The main index of the smaller over-the-counter exchange Iran Fara Bourse added 21.3 points or 2.7% during the week to stand at 1,076.6
Political risks cast a shadow on last week’s trade, as wary investors held off, limiting trade volume.
US President Donald Trump was expected to decide on Friday on extending waivers on sanctions against Iran, which were required as part of the 2015 nuclear deal, formally known as the Joint Comprehensive Plan of Action.
The White House was yet to release an official statement at the time of this writing, but a top aide told BBC on Friday morning that Trump has decided to extend sanctions relief for another 120 days after a meeting with his national security team.
US Treasury Secretary Steve Mnuchin said he expected the president to impose a separate set of sanctions targeting Iranian firms and individuals.
Over 5.36 billion shares valued at $291 million were traded on TSE last week. The number of traded shares and trade value dropped by 23% and 18% respectively compared to the previous week.
Trading at Iran’s stock markets starts on Saturday and ends on Wednesday.
TSE’s First Market Index gained 158 points or 0.2% to end at 68,228. The Second Market Index rose by 2,350 points or 1.1% to close at 209,032.6.
And at IFB, with a 30% share of weekly trade, base metal shares were the market leaders, followed by chemicals with 18% and communication equipment manufacture with 6%.
Over 2.03 billion securities valued at $168.7 million were traded at the over-the-counter exchange. The number of traded shares dropped by 11% and trade value grew by 0.3% compared to the previous week.

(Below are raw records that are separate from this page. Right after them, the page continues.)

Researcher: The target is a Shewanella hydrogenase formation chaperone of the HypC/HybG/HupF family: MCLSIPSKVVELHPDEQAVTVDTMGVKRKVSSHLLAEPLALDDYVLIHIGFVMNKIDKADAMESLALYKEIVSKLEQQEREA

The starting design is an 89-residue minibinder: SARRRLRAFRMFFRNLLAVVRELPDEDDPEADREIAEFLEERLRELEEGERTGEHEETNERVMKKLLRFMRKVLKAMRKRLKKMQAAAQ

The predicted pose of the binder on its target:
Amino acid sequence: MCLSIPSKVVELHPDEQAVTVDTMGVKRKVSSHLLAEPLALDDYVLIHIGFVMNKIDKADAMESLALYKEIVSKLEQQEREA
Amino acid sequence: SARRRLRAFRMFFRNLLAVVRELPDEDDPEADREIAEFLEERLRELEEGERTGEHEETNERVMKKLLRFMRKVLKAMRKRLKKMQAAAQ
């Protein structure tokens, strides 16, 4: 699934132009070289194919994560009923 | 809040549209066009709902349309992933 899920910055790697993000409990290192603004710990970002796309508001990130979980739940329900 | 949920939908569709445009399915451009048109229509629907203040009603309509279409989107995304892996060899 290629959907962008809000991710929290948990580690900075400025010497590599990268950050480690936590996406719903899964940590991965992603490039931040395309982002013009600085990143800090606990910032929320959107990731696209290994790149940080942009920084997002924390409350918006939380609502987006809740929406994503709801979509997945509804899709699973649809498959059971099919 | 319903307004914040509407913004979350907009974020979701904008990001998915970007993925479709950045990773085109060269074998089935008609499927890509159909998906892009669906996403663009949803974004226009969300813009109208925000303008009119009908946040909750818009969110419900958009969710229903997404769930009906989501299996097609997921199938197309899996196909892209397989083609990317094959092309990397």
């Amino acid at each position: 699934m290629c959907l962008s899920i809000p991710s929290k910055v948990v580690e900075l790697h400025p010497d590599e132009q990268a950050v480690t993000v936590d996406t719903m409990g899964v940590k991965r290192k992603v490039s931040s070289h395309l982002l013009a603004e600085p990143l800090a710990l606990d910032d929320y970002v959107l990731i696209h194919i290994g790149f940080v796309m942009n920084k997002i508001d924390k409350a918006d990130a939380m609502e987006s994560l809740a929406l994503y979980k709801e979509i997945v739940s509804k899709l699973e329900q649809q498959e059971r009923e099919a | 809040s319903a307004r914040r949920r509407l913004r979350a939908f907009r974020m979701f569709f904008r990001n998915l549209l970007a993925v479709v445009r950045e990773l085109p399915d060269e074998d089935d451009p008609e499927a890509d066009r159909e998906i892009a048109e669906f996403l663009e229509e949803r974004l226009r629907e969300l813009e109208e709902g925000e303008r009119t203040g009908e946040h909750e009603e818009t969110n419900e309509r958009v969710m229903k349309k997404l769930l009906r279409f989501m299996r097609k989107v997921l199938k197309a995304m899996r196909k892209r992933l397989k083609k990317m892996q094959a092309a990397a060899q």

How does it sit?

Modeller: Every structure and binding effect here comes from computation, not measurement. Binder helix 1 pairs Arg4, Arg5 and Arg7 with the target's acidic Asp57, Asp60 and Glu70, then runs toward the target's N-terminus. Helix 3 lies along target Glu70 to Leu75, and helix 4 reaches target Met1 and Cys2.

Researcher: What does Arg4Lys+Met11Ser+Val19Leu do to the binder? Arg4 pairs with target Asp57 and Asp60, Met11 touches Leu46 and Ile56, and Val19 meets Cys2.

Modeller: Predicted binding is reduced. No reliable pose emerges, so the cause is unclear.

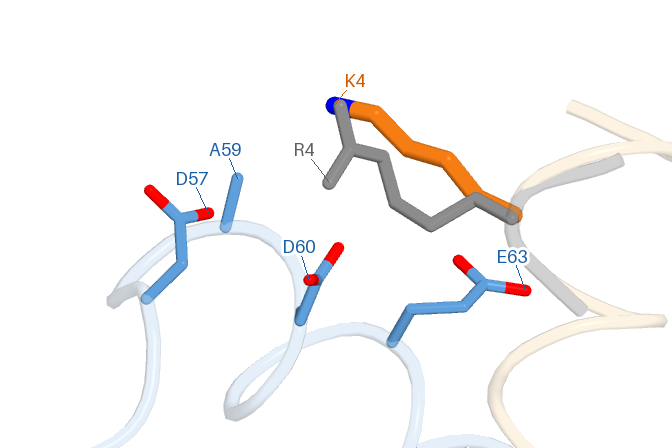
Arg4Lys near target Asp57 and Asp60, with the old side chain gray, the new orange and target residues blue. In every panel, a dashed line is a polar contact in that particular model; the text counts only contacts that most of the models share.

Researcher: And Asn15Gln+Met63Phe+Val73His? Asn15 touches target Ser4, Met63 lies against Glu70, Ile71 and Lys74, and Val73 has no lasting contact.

IFB’s market cap gained $758 million or 2.7% to reach $28.84 billion.
Its First Market witnessed the trading of 155 million securities valued at $5.63 million, indicating a 61% and 57% drop in the number of traded securities and trade value respectively.
About 518 million securities valued at $29.11 million were traded in the Second Market, with the number of traded securities and trade value shrinking by 30% and 17% week-on-week respectively.
Over 4 million debt securities valued at $87.15 million were also traded at IFB, growing 29% and 32% in the number of bonds traded and their value respectively.
Exchange-traded funds, however, dropped 58% and 45% in the number of shares traded and value respectively to reach 38 million worth $13.9 million.
Housing mortgage rights’ trade was on the rise, reaching 400,000 securities worth $5.93 million, up 2% and 3% respectively.
Forex, Gold Overtake Stocks in ROI
Foreign exchange and gold markets also had a quiet week, save for US dollar fluctuations. The USD beat all other investment options in terms of weekly returns on investment. Euro came first in ROI so far this fiscal year (March 21, 2017-18).
TSE has posted 24.5% in ROI so far this year. It wiped most of its gains in the last three trading weeks over intensifying political risks with liquidity seeping into low-risk markets.
The rial was quoted at 44,150 rials against the greenback by Thursday’s close, to mark a 2.19% growth for the US currency. USD had gained 2.87% the week before last, too, notching new all-time highs as investors turned to safe haven investments.
The USD’s ROI so far this year also reached 17.79%, as it started the year at 37,480 against the rial. That made it the fourth best investment option after euro, stocks and gold.
Euro, on the other hand, dropped 0.33% against the rial this week to settle at 54,250. It had gained significantly during the month’s second trading week, too, registering a whopping 8.31% jump against the rial.
Euro has so far notched a significant 31.93% growth against the rial, having started the year at 41,120.
As for gold, Bahar Azadi gold coin also dropped 0.06% last week to 14.51 million rials. Its total ROI so far this year stood at 23.91%.